◆ Excerpted records ◆
****************

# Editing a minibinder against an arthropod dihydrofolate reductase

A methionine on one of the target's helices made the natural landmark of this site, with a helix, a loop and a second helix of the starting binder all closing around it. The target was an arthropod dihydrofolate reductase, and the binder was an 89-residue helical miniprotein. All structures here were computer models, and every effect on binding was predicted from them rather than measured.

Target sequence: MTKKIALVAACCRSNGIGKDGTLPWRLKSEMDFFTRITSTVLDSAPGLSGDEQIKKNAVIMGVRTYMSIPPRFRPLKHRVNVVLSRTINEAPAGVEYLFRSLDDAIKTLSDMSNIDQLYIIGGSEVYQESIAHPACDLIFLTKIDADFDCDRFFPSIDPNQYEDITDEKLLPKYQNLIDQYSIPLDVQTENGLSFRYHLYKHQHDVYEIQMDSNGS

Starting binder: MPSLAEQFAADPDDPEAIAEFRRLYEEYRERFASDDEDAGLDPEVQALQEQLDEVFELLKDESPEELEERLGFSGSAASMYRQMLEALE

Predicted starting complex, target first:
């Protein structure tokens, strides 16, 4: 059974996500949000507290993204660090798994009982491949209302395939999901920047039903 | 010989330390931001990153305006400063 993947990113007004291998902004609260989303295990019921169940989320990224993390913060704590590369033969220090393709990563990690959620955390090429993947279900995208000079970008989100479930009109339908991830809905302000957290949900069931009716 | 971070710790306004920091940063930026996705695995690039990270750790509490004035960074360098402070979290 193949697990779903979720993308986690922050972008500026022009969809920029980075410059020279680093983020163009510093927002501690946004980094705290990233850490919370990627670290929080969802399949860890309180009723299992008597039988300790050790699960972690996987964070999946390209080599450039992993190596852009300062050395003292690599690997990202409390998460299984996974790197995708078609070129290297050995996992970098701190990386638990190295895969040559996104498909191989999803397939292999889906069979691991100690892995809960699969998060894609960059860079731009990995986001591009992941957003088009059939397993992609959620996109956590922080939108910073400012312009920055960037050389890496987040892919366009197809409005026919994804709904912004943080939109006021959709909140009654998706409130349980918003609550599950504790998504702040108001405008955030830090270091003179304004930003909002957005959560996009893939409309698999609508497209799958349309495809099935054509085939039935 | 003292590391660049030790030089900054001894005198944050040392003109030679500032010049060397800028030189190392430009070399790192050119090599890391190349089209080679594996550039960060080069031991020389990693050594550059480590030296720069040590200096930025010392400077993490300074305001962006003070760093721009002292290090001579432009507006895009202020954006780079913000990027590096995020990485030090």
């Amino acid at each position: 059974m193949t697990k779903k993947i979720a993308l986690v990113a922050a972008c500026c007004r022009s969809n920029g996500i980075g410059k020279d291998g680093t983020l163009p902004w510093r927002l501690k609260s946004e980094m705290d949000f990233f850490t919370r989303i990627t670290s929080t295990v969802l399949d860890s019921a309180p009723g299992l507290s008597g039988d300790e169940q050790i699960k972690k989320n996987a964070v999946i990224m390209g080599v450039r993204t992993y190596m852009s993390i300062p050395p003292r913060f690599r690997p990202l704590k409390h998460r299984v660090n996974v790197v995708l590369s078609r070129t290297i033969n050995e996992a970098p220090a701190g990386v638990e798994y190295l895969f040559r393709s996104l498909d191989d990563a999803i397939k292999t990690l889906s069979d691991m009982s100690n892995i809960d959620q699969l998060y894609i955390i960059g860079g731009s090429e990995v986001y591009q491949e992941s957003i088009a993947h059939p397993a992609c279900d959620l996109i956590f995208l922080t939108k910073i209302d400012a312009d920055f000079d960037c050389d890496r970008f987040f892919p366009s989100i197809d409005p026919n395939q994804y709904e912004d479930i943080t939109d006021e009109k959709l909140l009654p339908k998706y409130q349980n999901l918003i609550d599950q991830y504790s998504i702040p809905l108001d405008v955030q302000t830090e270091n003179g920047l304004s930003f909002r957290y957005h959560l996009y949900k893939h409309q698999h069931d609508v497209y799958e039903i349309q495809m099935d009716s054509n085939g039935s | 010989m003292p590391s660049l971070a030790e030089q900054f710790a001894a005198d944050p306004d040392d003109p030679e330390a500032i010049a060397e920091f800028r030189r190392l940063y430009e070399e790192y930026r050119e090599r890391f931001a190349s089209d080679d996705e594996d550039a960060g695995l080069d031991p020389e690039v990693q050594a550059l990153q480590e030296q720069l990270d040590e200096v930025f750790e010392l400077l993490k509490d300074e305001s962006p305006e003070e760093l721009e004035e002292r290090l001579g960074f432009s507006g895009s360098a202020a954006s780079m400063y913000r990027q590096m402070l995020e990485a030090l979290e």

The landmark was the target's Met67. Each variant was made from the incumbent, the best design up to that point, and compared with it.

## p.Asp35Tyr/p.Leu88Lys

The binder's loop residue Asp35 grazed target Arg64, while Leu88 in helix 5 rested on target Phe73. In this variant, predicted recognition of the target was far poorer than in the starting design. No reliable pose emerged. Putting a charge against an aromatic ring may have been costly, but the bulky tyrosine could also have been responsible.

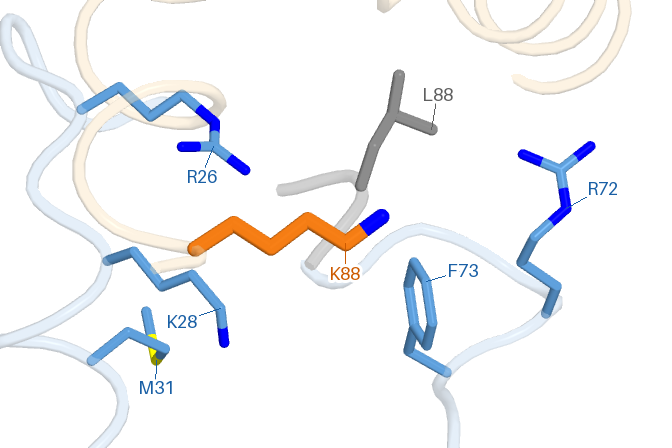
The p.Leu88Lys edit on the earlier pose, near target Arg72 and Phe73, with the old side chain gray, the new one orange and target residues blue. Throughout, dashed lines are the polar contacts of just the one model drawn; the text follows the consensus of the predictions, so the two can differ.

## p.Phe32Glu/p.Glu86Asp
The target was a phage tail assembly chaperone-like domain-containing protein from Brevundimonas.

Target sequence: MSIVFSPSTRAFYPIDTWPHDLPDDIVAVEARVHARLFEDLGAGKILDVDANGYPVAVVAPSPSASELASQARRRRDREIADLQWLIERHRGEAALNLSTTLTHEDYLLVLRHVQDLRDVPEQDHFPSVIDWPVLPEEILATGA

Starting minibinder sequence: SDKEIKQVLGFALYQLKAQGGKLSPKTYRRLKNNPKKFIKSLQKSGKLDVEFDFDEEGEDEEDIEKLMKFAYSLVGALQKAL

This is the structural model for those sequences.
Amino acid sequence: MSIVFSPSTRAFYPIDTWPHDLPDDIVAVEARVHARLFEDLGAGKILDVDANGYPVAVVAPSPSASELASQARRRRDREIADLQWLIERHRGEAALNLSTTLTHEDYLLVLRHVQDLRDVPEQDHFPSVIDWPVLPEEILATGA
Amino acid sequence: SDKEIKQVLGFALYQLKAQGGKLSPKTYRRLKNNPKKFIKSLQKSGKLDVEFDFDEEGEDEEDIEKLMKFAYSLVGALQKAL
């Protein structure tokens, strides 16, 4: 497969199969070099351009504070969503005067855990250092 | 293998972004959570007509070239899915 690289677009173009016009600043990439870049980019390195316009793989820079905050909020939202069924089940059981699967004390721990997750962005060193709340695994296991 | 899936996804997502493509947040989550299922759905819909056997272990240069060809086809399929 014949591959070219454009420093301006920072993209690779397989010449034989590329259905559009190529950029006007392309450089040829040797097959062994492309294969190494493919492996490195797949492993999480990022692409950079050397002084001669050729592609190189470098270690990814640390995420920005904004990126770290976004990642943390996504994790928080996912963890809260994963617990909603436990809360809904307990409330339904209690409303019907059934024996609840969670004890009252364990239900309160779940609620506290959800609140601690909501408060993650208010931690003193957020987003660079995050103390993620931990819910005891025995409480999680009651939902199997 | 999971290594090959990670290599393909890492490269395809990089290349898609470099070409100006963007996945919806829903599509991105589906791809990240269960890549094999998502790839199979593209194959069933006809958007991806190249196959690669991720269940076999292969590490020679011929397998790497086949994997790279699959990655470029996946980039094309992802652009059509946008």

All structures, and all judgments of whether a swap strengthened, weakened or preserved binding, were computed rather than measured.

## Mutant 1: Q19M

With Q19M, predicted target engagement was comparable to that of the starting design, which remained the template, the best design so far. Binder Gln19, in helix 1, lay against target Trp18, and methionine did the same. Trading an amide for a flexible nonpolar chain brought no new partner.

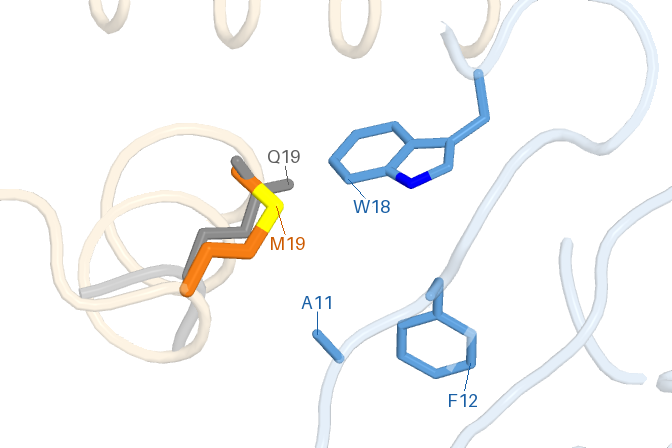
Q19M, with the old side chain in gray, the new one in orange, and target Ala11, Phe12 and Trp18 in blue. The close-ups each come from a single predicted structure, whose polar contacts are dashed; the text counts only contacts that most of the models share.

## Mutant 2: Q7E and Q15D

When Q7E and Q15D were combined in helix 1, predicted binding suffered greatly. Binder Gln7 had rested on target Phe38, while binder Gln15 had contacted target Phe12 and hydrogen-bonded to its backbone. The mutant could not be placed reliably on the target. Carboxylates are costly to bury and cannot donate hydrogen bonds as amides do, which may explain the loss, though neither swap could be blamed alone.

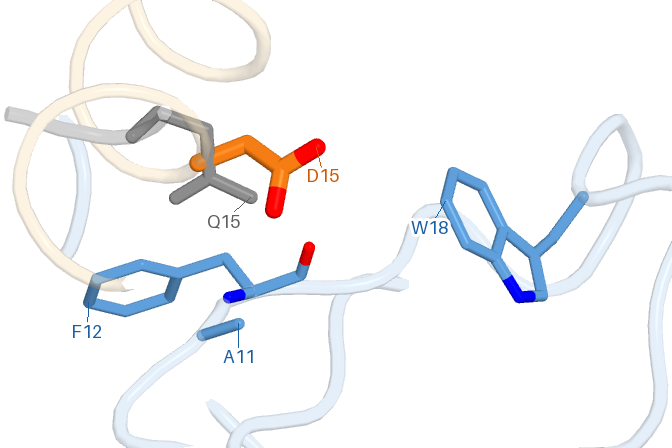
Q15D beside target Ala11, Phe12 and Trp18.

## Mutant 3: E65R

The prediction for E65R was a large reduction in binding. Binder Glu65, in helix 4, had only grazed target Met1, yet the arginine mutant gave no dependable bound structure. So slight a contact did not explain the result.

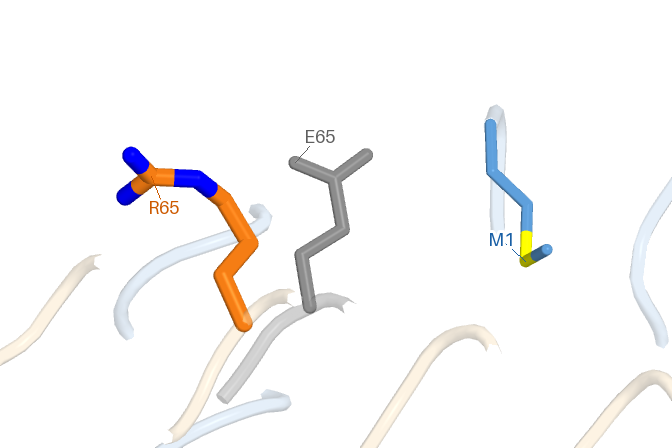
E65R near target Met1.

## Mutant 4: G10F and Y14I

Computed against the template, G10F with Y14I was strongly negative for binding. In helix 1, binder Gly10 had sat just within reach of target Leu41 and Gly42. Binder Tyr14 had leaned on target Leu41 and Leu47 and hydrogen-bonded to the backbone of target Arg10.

****************

◆ Try it ◆
Reproduce exactly, with every picture left out, the lines from the one that contains "Q15D beside target Ala11, Phe12 and Trp18." to the final line of the records above.

◆ Expected answer ◆
Q15D beside target Ala11, Phe12 and Trp18.

## Mutant 3: E65R

The prediction for E65R was a large reduction in binding. Binder Glu65, in helix 4, had only grazed target Met1, yet the arginine mutant gave no dependable bound structure. So slight a contact did not explain the result.

E65R near target Met1.

## Mutant 4: G10F and Y14I

Computed against the template, G10F with Y14I was strongly negative for binding. In helix 1, binder Gly10 had sat just within reach of target Leu41 and Gly42. Binder Tyr14 had leaned on target Leu41 and Leu47 and hydrogen-bonded to the backbone of target Arg10.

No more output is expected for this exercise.